▶ **WORK REQUIRED**: Although the records contain pictures, none belong in the copy: restate word for word only the lines from the one with "Step 2 edits" through the one with "HC N56D in the", both included.

··········

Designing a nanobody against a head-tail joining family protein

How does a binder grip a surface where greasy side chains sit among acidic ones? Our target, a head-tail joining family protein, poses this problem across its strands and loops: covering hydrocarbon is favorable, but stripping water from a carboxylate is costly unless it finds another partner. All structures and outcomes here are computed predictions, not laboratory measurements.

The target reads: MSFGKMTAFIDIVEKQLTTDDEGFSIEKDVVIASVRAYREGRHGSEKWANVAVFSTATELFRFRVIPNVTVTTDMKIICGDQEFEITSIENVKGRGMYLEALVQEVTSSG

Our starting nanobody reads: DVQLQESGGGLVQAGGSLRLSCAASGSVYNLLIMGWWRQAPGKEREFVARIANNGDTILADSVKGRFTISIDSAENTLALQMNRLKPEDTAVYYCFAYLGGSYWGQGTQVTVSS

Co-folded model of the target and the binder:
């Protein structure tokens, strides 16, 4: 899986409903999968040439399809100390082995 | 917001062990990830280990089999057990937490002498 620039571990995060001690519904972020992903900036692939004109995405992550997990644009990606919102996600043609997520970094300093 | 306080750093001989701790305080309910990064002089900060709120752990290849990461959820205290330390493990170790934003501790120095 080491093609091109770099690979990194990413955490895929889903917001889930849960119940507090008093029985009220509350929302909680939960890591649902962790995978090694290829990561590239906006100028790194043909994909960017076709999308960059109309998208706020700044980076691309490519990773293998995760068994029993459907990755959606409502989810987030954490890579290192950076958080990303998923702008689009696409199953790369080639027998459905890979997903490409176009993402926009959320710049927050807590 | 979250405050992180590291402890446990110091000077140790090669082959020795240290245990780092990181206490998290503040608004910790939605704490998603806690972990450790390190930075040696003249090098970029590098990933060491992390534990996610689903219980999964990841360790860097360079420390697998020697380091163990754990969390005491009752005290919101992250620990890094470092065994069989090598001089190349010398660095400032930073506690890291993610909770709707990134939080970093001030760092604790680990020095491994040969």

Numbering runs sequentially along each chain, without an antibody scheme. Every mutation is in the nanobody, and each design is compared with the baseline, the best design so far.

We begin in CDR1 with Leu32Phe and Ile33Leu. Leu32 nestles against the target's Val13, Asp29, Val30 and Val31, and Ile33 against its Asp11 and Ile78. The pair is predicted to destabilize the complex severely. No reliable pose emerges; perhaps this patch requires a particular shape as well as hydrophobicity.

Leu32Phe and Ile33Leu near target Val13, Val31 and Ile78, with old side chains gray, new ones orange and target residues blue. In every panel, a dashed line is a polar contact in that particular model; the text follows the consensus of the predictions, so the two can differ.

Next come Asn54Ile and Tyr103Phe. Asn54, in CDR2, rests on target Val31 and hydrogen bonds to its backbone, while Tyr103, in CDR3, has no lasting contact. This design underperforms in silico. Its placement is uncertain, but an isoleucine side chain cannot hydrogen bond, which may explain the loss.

··········

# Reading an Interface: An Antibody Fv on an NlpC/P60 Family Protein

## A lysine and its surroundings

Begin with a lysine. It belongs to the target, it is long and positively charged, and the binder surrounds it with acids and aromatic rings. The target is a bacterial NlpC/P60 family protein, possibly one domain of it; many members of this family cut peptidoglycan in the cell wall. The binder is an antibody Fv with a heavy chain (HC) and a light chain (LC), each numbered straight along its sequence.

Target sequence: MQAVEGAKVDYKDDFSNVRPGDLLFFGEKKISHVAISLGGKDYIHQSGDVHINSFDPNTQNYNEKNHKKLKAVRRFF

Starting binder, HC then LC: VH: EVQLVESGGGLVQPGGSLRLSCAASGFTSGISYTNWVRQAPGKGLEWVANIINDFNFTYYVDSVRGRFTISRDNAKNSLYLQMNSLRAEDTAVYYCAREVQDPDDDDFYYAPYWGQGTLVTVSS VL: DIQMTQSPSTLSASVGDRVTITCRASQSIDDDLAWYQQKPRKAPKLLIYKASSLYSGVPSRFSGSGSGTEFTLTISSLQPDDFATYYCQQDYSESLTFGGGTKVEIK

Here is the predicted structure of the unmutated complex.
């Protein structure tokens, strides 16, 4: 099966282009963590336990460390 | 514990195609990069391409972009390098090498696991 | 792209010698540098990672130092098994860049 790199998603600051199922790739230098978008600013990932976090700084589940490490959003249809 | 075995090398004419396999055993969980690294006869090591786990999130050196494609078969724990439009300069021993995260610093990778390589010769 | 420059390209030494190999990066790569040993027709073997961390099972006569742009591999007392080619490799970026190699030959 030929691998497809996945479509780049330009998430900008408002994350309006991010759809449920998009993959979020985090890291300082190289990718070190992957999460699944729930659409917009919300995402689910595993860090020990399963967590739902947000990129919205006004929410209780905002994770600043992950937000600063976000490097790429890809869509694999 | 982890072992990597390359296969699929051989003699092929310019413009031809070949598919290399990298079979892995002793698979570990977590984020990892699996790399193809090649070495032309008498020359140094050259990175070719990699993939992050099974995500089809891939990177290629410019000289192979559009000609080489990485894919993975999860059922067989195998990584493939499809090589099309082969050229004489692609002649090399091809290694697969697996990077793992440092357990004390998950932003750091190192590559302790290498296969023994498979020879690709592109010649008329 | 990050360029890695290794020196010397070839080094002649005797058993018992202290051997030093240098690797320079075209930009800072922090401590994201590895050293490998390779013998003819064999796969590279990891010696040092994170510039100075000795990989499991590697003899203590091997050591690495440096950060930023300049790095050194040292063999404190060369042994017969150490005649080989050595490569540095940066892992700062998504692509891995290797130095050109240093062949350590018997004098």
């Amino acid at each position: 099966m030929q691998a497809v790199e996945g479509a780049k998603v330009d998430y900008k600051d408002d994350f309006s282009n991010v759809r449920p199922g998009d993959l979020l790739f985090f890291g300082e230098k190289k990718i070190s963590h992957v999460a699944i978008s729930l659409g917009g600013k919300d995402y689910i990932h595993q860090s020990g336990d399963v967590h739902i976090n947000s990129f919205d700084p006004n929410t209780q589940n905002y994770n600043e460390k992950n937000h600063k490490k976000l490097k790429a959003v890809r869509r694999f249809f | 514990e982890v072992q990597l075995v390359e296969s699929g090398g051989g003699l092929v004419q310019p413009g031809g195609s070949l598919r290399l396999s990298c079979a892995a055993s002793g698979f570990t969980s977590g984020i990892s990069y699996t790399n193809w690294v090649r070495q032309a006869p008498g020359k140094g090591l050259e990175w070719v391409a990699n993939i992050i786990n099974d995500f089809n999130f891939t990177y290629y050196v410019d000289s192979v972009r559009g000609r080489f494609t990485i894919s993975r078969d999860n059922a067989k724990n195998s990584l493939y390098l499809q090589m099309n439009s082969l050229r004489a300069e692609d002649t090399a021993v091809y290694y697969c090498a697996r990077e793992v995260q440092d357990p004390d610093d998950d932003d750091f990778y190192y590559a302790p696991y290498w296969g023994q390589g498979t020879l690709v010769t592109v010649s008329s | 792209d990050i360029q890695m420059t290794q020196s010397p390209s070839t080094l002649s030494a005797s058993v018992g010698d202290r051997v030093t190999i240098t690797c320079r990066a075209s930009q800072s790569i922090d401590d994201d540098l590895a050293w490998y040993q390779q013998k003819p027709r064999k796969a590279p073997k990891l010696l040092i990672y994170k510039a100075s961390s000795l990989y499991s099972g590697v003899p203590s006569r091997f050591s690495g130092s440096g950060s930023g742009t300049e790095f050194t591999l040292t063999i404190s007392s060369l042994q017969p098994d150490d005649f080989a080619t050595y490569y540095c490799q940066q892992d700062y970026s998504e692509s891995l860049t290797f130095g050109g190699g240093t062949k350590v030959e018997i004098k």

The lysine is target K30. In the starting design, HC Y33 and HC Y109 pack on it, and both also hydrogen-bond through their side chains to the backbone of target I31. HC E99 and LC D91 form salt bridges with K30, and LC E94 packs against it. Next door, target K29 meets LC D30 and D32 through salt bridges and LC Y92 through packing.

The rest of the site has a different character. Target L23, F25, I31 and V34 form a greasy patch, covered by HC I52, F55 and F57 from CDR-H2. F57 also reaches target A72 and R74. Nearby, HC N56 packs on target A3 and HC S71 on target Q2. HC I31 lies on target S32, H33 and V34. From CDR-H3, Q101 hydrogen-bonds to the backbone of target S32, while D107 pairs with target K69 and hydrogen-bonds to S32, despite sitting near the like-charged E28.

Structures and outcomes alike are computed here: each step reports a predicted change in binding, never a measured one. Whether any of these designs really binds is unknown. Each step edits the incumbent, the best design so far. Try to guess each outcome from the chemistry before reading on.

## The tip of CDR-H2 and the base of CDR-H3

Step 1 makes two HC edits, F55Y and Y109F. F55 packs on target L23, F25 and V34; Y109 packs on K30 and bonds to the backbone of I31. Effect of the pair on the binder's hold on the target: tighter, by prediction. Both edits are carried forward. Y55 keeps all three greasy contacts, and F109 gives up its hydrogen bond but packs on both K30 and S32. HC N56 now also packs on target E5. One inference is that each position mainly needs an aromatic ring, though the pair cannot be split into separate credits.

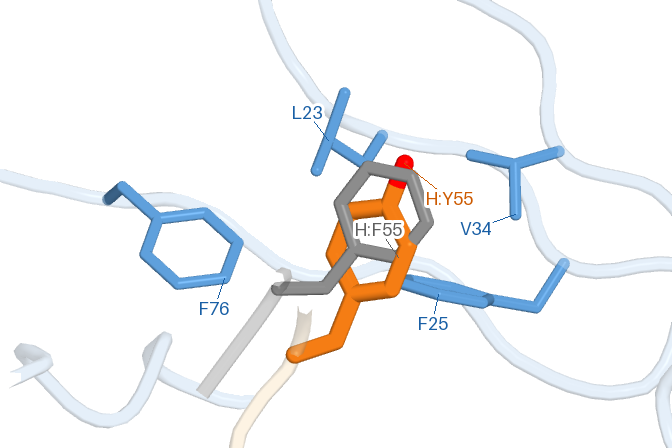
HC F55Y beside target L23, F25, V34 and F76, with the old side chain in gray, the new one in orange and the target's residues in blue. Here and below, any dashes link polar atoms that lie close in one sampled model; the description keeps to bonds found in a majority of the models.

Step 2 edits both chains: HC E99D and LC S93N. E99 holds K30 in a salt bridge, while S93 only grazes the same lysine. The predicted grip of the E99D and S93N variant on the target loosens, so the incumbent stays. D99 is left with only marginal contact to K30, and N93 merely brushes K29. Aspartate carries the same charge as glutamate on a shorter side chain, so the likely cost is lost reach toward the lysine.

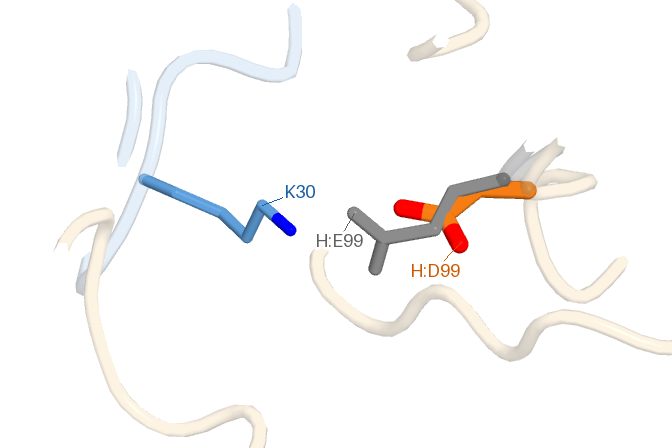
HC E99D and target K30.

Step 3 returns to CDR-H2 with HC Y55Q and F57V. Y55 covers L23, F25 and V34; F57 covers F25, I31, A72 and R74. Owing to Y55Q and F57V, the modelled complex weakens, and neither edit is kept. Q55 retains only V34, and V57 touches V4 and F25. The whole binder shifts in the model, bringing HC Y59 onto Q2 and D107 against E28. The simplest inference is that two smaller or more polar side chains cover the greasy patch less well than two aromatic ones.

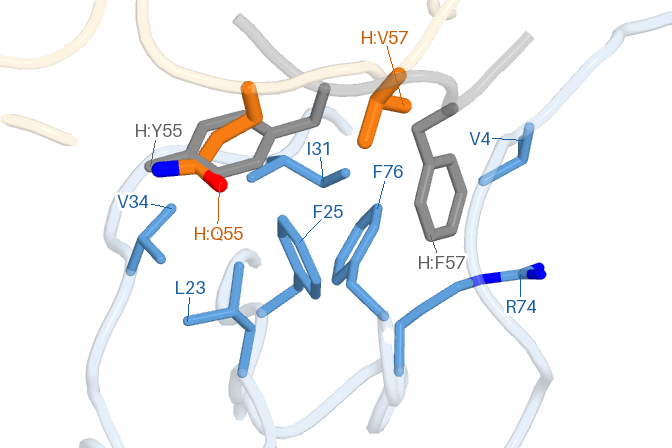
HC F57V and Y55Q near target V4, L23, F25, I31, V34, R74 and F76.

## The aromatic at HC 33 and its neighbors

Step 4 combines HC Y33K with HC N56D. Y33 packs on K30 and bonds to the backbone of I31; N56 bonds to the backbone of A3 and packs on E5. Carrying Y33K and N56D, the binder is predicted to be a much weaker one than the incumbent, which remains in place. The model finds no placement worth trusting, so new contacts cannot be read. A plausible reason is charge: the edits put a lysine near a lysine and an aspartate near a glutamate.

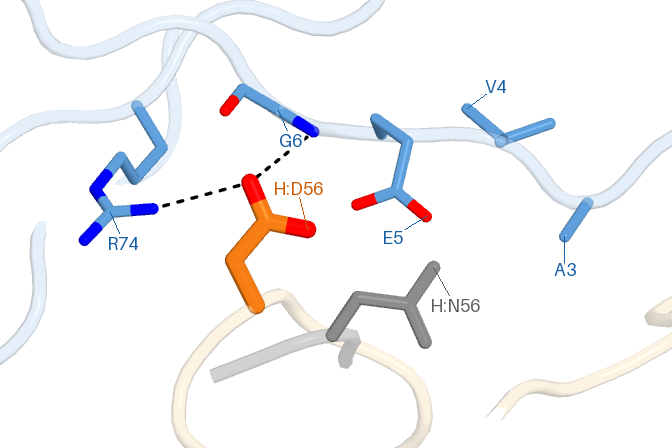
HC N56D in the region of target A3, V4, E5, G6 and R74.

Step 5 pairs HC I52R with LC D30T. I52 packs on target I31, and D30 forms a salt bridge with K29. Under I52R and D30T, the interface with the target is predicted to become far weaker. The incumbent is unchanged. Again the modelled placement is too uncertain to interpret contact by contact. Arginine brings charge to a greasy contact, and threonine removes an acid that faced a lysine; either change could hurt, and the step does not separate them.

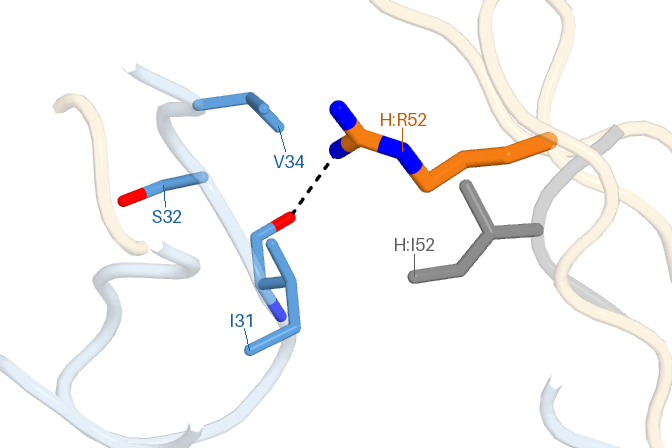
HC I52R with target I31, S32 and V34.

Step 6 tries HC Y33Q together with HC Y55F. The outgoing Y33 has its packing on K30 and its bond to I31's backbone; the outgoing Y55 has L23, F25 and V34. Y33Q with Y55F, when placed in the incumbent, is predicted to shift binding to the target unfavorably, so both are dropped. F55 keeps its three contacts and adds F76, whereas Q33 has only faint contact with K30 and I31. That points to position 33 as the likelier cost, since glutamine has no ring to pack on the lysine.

··········

▶ **ANSWER FOR THE TASK**:
Step 2 edits both chains: HC E99D and LC S93N. E99 holds K30 in a salt bridge, while S93 only grazes the same lysine. The predicted grip of the E99D and S93N variant on the target loosens, so the incumbent stays. D99 is left with only marginal contact to K30, and N93 merely brushes K29. Aspartate carries the same charge as glutamate on a shorter side chain, so the likely cost is lost reach toward the lysine.

HC E99D and target K30.

Step 3 returns to CDR-H2 with HC Y55Q and F57V. Y55 covers L23, F25 and V34; F57 covers F25, I31, A72 and R74. Owing to Y55Q and F57V, the modelled complex weakens, and neither edit is kept. Q55 retains only V34, and V57 touches V4 and F25. The whole binder shifts in the model, bringing HC Y59 onto Q2 and D107 against E28. The simplest inference is that two smaller or more polar side chains cover the greasy patch less well than two aromatic ones.

HC F57V and Y55Q near target V4, L23, F25, I31, V34, R74 and F76.

## The aromatic at HC 33 and its neighbors

Step 4 combines HC Y33K with HC N56D. Y33 packs on K30 and bonds to the backbone of I31; N56 bonds to the backbone of A3 and packs on E5. Carrying Y33K and N56D, the binder is predicted to be a much weaker one than the incumbent, which remains in place. The model finds no placement worth trusting, so new contacts cannot be read. A plausible reason is charge: the edits put a lysine near a lysine and an aspartate near a glutamate.

HC N56D in the region of target A3, V4, E5, G6 and R74.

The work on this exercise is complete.